World Economic Forum (WEF) on 30 September 2015 released the Global Competitiveness Report (GCR) 2015-2016.
The report says that failure to embrace long-term structural reforms that boost productivity and free up entrepreneurial talent is harming the global economy’s ability to improve living standards, solve persistently high unemployment and generate adequate resilience for future economic downturns.
The Global Competitiveness Report 2015-2016 finds countries need higher productivity to address sluggish global growth and persistent high unemployment and failure to boost competitiveness is compromising resilience to recession and other shocks
The report highlights that after five years of decline, India jumped 16 ranks to 55th place compared to 71st rank in 2014-15 report
|7||Hong Kong SAR||5.5|
|17||United Arab Emirates||5.2|
|74||Iran, Islamic Rep.||4.1|
|89||Trinidad and Tobago||3.9|
|111||Bosnia and Herzegovina||3.7|
It reports that there is a mixed picture in Middle East. Qatar (14th) leads the region, ahead of the United Arab Emirates (17th), although it remains more at risk than its neighbour to continued low energy prices, as its economy is less diversified. It says that with geopolitical conflict and terrorism threatening to take an even bigger toll, countries in the region must focus on reforming the business environment and strengthening the private sector.
Report on India
• It says that after five years of decline, India was able to jump 16 ranks and was positioned at the 55th place. It praises Prime Minister Narendra Modi for this dramatic reversal by saying that his pro-business, pro-growth, and anti-corruption stance has improved the business community’s sentiment toward the government.

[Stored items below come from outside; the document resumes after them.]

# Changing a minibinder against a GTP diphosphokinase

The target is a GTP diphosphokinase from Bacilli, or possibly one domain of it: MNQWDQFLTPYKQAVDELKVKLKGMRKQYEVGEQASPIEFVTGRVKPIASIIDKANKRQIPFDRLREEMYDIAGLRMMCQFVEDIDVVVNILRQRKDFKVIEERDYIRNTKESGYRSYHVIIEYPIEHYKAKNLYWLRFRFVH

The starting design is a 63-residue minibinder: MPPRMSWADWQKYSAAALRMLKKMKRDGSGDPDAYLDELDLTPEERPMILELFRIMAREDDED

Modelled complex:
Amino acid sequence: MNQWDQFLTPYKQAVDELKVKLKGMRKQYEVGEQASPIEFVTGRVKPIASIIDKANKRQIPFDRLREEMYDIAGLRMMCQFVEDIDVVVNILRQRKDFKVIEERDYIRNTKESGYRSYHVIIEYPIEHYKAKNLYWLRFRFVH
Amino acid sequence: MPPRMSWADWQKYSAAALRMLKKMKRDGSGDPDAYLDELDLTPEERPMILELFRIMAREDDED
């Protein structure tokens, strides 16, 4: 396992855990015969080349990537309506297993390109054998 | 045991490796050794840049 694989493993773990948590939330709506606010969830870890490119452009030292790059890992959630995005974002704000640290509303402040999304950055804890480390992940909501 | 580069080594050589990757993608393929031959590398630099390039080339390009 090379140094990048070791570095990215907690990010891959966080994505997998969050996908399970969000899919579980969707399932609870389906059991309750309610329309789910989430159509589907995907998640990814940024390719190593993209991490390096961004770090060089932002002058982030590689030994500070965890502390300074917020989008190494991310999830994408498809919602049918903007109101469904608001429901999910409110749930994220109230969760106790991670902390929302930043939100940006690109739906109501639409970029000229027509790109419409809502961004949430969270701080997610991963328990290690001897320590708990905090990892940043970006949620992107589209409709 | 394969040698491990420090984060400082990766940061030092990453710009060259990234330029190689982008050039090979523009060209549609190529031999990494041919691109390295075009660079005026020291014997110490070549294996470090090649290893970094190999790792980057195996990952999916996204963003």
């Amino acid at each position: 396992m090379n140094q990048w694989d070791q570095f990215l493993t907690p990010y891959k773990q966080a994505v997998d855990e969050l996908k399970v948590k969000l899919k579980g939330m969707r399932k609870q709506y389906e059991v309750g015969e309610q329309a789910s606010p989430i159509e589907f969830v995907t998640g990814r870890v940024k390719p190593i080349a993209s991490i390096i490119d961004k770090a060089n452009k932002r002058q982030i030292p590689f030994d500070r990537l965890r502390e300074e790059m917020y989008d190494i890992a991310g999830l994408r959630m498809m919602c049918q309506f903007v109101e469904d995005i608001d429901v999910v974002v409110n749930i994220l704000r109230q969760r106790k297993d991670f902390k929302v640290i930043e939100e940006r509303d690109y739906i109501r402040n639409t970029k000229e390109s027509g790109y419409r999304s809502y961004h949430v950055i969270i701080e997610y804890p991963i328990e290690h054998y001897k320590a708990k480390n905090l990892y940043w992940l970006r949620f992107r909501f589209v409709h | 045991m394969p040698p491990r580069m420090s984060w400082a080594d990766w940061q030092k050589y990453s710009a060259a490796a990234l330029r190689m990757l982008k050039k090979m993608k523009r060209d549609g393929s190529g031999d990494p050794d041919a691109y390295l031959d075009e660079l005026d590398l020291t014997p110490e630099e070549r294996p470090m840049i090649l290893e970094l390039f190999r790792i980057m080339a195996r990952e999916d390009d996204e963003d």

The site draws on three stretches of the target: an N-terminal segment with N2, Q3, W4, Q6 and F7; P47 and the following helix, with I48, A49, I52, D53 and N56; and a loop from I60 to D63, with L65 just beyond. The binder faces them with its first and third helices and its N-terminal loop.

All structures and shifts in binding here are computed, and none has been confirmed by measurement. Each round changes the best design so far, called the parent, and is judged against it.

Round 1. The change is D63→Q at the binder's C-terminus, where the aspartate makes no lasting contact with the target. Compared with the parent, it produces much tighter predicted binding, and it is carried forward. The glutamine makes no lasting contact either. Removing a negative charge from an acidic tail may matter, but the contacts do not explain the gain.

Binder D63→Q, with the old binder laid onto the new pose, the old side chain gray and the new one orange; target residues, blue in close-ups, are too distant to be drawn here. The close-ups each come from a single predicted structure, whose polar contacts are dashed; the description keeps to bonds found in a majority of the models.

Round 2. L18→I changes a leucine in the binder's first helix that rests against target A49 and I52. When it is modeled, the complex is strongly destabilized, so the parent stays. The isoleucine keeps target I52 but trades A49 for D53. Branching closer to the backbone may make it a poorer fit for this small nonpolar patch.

• The quality of India’s institutions is judged more favorably (60th, up 10), although business leaders still consider corruption to be the biggest obstacle to doing business in the country.
• India’s performance in the macroeconomic stability pillar has improved, although the situation remains worrisome (91st, up 10). This macroeconomic stability was achieved due to lower commodity prices, inflation that eased to 6 percent in 2014, down from near double-digit levels the previous year.

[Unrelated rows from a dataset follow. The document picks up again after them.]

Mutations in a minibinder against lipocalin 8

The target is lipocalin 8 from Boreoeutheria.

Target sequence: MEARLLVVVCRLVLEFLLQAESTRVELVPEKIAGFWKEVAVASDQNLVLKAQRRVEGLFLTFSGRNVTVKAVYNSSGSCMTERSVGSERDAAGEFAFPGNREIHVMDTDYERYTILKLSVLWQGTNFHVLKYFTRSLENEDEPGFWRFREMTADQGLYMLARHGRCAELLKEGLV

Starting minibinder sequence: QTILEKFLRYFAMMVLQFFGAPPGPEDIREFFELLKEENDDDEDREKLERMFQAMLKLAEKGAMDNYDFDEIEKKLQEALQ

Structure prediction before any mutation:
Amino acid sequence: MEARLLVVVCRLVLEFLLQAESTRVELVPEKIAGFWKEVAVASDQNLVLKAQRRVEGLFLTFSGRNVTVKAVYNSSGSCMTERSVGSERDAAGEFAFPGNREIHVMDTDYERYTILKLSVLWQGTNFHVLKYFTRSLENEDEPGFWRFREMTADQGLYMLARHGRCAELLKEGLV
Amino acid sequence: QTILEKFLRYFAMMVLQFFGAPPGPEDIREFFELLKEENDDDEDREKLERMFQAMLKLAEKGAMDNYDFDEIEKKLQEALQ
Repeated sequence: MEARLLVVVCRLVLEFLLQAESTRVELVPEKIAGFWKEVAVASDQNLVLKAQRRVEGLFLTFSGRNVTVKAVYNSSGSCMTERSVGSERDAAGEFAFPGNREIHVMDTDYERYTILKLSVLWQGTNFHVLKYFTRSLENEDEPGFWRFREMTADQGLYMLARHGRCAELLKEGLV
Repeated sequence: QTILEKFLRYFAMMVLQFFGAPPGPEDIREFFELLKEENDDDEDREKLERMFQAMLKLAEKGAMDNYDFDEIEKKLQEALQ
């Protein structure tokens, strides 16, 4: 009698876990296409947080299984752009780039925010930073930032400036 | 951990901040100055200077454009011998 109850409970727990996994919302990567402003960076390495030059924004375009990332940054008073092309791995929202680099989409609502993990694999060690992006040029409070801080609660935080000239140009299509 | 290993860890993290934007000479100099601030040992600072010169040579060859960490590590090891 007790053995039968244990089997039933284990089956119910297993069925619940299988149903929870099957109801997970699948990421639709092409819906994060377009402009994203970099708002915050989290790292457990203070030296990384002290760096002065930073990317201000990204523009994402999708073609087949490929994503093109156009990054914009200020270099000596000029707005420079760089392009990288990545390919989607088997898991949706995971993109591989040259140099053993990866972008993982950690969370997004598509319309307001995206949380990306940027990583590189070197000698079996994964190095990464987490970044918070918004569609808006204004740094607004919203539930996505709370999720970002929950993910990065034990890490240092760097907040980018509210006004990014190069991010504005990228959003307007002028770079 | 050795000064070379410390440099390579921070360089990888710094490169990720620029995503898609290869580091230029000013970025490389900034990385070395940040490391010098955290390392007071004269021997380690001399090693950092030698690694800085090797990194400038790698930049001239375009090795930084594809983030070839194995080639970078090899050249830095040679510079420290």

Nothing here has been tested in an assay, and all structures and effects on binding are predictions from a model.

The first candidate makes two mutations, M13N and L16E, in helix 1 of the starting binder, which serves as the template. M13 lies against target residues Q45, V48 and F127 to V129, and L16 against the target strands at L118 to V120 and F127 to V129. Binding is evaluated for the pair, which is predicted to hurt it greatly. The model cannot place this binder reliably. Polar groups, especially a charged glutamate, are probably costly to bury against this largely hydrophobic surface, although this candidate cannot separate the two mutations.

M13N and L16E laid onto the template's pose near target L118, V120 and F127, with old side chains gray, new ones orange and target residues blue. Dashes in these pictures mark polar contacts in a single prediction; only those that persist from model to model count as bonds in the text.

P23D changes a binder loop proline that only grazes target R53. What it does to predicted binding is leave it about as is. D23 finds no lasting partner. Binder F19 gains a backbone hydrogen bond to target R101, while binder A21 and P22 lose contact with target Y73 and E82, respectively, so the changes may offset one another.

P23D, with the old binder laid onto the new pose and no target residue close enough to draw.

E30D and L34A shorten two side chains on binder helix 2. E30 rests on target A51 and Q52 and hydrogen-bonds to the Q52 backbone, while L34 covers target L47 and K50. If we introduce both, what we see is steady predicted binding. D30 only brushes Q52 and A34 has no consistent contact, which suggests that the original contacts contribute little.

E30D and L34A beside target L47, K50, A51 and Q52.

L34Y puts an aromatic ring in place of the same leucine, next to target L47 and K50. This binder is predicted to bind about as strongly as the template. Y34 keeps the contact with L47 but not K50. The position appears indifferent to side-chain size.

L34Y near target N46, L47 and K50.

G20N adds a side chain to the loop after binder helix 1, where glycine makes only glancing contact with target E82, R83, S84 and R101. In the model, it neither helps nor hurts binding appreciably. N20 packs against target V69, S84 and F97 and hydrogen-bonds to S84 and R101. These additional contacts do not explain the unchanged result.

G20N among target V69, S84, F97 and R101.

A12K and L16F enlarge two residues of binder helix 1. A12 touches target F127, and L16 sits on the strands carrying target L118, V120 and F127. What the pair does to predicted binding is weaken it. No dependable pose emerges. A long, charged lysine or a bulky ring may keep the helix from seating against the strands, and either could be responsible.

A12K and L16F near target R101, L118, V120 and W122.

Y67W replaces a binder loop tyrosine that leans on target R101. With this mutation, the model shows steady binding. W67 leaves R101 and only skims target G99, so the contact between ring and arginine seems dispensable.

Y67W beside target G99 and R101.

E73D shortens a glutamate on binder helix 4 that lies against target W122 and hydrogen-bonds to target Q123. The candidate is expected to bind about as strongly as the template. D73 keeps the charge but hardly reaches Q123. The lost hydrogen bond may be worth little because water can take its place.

• The government budget deficit has gradually dropped since its 2008 peak, although it still amounted to 7 percent of GDP in 2014, one of the world’s highest (131st).
• Infrastructure has improved (81st, up six) but remains a major growth bottleneck—electricity in particular.

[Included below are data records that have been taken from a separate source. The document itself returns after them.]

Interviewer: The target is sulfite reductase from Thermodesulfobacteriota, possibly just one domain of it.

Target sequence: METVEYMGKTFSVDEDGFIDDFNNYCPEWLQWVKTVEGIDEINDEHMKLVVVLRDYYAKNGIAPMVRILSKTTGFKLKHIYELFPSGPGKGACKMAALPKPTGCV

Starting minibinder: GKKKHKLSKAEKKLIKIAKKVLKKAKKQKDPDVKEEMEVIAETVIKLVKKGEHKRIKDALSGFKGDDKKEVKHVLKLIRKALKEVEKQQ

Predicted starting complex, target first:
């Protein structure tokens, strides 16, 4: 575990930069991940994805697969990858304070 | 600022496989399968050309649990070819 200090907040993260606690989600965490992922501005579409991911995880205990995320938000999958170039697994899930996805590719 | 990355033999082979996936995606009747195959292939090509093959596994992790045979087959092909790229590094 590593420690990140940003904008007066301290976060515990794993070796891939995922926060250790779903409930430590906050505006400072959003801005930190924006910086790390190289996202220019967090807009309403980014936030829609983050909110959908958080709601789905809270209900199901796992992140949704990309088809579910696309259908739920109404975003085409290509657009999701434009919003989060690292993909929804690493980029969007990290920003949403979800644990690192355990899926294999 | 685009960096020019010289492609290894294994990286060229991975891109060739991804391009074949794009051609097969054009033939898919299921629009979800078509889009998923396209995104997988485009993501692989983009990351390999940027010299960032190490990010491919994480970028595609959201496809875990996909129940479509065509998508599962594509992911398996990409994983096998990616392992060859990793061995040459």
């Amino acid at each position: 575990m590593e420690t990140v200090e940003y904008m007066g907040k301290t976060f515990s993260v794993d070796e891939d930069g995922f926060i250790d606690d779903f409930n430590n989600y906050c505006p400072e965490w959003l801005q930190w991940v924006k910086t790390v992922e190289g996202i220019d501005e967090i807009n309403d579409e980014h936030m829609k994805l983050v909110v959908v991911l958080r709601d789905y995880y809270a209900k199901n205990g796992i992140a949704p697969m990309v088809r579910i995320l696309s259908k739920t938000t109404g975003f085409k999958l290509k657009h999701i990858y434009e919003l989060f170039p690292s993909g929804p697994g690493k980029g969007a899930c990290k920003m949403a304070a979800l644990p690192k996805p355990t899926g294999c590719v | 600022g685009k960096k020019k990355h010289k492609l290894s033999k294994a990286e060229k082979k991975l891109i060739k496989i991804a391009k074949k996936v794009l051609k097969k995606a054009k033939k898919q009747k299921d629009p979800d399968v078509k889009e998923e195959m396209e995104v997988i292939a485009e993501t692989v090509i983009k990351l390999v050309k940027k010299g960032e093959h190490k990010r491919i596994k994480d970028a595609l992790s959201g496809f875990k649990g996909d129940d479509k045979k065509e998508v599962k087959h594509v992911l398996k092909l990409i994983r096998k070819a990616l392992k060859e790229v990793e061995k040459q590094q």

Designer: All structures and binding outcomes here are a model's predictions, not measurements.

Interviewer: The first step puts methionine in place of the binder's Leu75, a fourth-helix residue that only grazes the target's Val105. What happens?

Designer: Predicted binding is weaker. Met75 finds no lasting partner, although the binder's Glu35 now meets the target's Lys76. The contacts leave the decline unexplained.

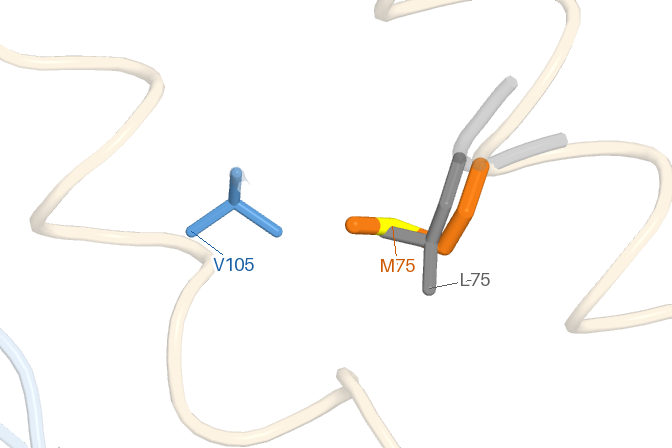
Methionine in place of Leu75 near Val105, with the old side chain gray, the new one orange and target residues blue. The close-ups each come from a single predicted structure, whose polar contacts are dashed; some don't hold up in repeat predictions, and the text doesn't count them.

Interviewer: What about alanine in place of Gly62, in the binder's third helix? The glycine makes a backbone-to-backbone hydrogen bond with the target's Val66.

• India remains one of the least digitally connected countries in the world (120th, up one). Fewer than one in five Indians access the Internet on a regular basis, and fewer than two in five are estimated to own even a basic cell phone.
• The fact that the most notable improvements are in the basic drivers of competitiveness bodes well for the future, especially the development of the manufacturing sector. But other areas also deserve attention, including technological readiness.
The Global Competitiveness Report’s competitiveness ranking is based on the Global Competitiveness Index (GCI), which was introduced by the World Economic Forum in 2004. Defining competitiveness as the set of institutions, policies and factors that determine the level of productivity of a country, GCI scores are calculated by drawing together country-level data covering 12 categories – the pillars of competitiveness – that collectively make up a comprehensive picture of a country’s competitiveness.The 12 pillars are: institutions, infrastructure, macroeconomic environment, health and primary education, higher education and training, goods market efficiency, labour market efficiency, financial market development, technological readiness, market size, business sophistication, and innovation.